Cap sur l’Université Libre de Bruxelles pour un avis académique sur le personnage. Un avis très nuancé et pas mal de circonstances atténuantes pour Ricardo Sa Pinto et tous ses confrères. Jean-Michel De Waele est – dans le désordre – professeur à l’ULB, spécialiste en sociologie du sport, passionné de foot, invité ponctuel sur des plateaux télé quand il est question de ballon rond.
» Les entraîneurs de foot sont soumis à une pression de plus en plus forte, ça saute aux yeux « , commence-t-il. » Ils ont des contrats très précaires, ils n’ont généralement pas grand-chose à dire sur les arrivées et les départs, et en plus de tout ça, on leur demande d’être des gourous, des sauveurs, presque des magiciens. Et puis, à partir du moment où le jeu n’est pas excitant, à partir du moment où on s’ennuie en regardant les matches, qu’est-ce qu’on fait pour passer son temps ? On analyse la tactique des entraîneurs, on la dissèque, on la critique.
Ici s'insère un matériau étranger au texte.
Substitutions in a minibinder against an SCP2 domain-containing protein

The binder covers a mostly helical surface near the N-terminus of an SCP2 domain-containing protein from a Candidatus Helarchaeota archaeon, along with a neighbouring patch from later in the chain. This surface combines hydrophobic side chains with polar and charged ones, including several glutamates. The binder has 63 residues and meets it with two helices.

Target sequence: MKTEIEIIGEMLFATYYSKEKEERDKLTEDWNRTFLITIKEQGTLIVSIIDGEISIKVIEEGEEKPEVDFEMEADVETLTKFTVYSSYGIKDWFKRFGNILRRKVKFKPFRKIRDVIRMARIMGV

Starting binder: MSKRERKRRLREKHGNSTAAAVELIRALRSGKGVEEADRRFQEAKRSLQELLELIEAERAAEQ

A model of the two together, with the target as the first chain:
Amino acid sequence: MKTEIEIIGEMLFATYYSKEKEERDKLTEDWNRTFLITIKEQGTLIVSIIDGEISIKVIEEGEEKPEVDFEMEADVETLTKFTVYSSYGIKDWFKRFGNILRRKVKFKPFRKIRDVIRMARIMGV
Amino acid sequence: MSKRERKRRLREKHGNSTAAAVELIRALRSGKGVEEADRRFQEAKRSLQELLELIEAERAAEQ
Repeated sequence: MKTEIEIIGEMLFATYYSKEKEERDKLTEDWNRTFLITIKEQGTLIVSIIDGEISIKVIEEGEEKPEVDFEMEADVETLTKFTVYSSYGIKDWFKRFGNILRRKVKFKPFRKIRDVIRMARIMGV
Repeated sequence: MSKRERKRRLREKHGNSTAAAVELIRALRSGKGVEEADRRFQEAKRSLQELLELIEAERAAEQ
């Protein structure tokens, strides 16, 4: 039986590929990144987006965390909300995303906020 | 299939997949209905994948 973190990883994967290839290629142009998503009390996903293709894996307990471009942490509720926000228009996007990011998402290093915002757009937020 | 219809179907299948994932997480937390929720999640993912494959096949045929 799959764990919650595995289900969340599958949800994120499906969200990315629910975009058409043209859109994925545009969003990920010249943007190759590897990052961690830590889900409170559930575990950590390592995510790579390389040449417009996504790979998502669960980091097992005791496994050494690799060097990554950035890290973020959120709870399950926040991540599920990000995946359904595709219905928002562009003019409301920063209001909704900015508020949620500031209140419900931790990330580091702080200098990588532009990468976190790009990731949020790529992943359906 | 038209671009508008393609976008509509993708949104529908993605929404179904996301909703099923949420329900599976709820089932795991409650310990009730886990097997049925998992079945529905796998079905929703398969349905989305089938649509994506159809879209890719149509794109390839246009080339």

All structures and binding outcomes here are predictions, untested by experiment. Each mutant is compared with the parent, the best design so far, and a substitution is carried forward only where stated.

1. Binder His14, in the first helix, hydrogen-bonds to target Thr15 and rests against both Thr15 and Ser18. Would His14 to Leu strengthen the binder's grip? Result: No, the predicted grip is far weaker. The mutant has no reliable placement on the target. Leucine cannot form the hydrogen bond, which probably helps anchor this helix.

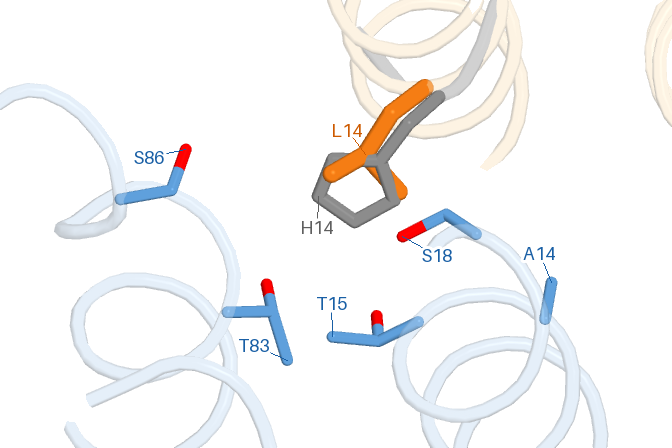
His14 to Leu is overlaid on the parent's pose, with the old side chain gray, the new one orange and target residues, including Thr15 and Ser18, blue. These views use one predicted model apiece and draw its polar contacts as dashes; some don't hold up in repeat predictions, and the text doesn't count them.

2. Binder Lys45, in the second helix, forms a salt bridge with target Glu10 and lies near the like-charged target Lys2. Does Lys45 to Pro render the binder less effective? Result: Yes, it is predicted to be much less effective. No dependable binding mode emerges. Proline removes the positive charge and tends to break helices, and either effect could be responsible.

Et on est à l’affût de la moindre petite déclaration qui pourrait faire polémique. Tout ça, ça s’abat sur les coaches, ça complique encore leur boulot. »
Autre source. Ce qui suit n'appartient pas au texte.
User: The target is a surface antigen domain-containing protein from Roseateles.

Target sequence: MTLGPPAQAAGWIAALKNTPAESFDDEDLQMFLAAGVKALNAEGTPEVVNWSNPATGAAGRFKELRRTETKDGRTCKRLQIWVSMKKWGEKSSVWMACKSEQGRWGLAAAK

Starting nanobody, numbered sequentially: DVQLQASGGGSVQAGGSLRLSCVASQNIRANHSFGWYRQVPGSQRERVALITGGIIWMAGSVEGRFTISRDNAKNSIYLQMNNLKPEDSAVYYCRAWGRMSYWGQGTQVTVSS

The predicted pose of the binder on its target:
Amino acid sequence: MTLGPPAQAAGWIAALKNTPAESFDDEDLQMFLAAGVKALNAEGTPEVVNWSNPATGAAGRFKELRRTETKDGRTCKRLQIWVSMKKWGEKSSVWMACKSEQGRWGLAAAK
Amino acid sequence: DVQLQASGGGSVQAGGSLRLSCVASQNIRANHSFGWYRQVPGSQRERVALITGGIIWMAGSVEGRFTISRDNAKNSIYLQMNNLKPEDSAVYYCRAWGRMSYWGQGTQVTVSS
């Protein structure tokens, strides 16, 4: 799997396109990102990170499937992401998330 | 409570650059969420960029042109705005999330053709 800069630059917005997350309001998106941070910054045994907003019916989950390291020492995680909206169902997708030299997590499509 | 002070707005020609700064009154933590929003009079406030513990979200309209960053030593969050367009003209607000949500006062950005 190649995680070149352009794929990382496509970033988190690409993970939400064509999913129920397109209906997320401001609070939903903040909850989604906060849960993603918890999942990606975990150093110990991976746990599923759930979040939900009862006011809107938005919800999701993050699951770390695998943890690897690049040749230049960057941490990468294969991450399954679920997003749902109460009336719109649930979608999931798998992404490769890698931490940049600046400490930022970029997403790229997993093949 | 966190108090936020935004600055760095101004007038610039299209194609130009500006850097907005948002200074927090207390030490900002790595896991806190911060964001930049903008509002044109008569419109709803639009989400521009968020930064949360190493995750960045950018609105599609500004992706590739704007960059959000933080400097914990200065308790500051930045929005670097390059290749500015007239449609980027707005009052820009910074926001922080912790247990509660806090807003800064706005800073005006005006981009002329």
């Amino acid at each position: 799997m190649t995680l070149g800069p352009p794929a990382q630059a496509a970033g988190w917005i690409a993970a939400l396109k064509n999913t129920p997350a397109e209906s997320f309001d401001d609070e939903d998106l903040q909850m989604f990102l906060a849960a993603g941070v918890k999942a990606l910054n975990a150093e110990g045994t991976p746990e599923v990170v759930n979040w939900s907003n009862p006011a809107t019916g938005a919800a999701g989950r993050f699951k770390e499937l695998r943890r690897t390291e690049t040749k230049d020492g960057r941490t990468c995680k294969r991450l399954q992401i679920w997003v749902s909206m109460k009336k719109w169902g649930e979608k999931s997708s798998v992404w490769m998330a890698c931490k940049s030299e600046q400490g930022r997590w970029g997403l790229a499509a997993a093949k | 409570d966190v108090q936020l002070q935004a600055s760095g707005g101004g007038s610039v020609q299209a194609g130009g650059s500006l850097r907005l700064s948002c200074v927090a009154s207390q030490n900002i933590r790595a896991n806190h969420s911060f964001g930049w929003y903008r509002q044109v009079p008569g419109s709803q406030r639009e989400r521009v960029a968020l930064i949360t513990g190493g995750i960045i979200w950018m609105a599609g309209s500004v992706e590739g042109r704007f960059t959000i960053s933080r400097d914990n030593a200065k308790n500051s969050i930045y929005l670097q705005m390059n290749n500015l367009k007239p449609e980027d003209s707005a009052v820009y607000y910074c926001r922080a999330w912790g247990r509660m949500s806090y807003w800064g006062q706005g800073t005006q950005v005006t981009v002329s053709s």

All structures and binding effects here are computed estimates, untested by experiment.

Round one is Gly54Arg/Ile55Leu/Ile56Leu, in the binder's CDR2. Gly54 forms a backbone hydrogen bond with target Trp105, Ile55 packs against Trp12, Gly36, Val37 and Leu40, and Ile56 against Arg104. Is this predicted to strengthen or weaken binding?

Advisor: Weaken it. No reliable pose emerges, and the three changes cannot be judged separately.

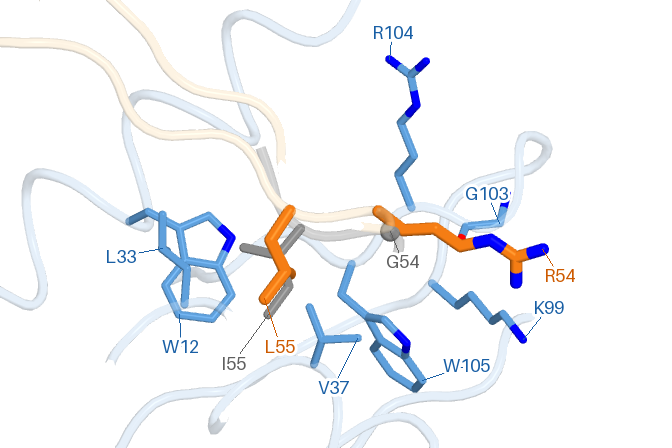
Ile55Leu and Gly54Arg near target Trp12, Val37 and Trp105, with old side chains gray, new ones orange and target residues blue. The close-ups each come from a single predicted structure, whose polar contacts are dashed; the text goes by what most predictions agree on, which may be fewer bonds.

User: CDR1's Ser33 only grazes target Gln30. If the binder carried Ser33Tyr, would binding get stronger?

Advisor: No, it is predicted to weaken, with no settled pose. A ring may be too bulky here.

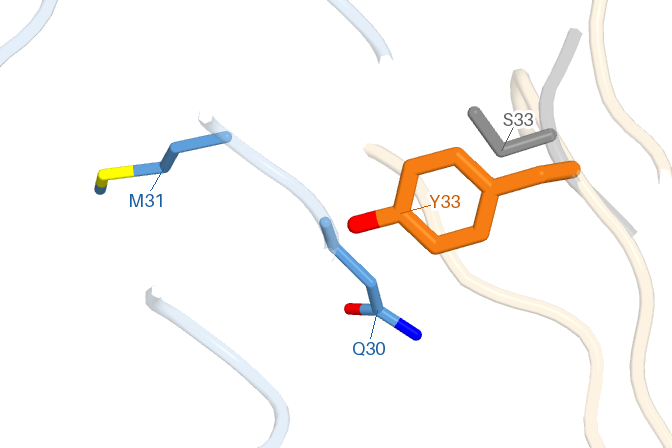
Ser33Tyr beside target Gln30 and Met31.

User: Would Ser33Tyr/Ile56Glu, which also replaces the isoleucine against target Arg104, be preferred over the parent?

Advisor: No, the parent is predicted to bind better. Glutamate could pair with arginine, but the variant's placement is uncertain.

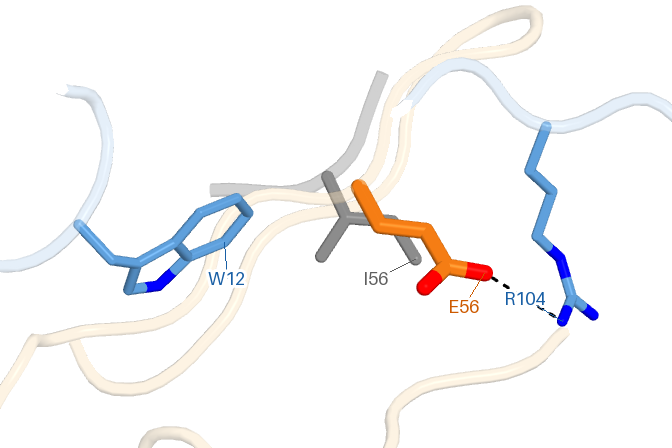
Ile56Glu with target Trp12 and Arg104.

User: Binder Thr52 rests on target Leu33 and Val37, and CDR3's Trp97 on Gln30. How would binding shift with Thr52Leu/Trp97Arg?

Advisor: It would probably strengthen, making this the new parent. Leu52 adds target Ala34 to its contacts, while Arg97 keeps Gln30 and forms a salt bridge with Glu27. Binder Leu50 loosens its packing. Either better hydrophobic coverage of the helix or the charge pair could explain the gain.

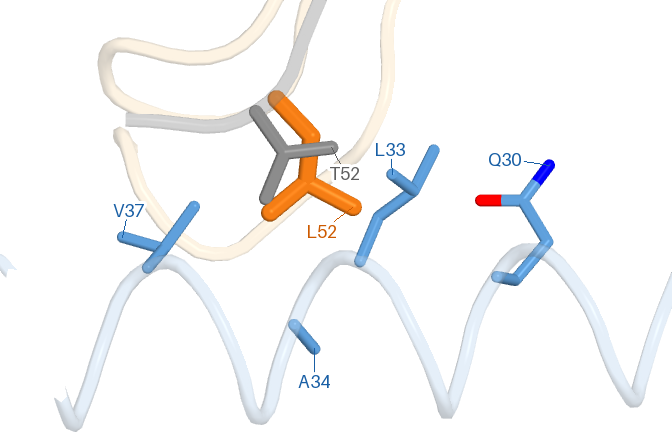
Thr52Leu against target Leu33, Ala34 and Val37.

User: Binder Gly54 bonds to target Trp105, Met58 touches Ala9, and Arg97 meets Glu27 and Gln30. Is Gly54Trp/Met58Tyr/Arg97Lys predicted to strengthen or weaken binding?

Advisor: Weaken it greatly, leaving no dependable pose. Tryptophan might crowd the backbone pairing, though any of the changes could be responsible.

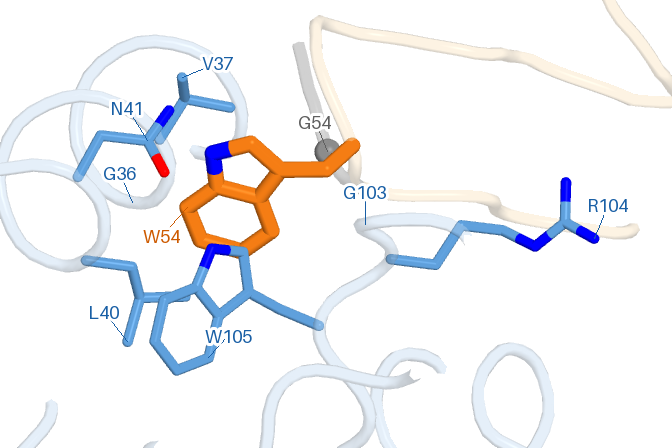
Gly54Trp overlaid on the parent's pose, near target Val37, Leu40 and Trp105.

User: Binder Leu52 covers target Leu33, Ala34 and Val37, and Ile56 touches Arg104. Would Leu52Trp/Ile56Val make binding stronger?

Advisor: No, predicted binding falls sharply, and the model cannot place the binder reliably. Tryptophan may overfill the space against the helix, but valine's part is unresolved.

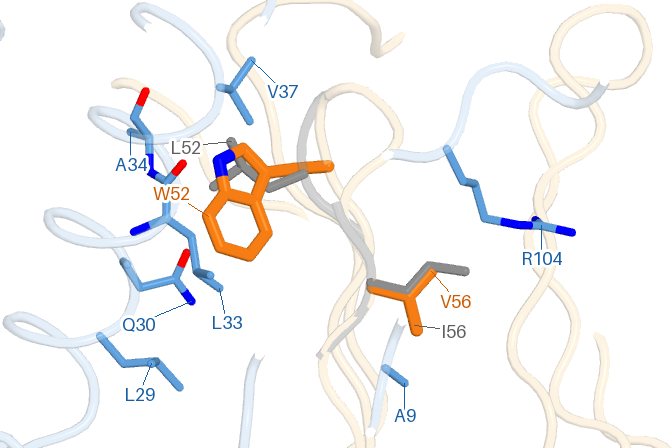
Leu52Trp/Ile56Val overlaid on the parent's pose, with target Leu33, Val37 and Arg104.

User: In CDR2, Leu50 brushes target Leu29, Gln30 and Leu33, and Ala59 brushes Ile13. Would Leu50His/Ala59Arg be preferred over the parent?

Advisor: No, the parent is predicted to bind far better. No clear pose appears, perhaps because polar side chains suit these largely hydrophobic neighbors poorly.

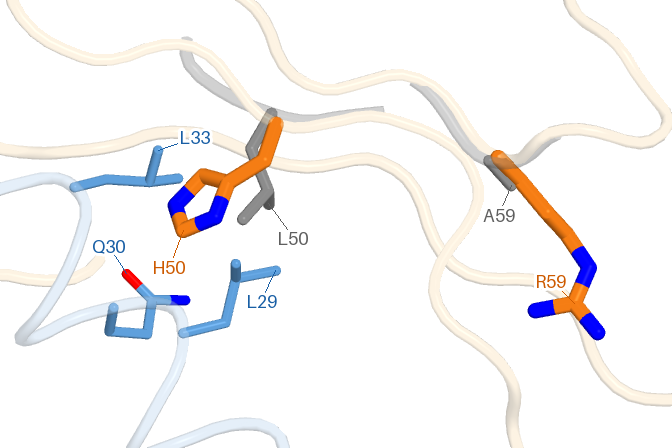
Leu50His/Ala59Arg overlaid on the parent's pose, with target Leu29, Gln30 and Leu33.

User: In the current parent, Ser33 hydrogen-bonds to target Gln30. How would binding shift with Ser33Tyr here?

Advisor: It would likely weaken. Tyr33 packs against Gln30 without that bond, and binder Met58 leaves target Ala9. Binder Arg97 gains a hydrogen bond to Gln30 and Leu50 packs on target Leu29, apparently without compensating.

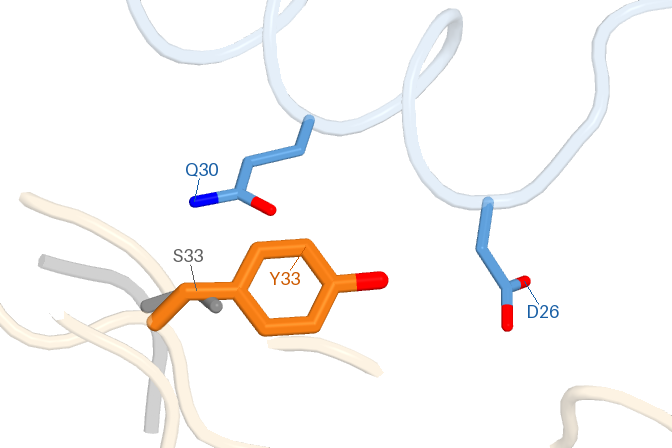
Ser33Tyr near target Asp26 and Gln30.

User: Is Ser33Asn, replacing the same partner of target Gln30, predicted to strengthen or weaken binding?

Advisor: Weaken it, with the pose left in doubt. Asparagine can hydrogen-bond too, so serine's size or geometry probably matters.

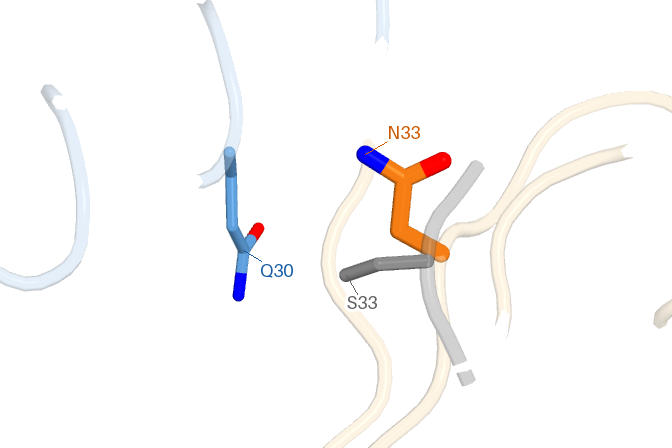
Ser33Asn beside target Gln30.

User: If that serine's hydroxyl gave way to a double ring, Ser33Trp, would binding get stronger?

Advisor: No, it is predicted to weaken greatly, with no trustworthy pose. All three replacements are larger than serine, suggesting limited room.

Selon ce raisonnement, ces difficultés, couplées à la particularité du Standard, ça risque de faire boum à tout moment. » Le Standard, c’est un club où on ne s’ennuie jamais, il y a toujours des drames, des psychodrames. Et puis, Ricardo Sa Pinto correspond à l’image du Standard, l’image du Calimero. Tout le monde est contre nous, on dérange, etc. Ça fait partie de l’ADN du club. On peut y ajouter qu’il a débarqué là-bas après des années difficiles et des conflits internes, ce qui n’a rien arrangé. »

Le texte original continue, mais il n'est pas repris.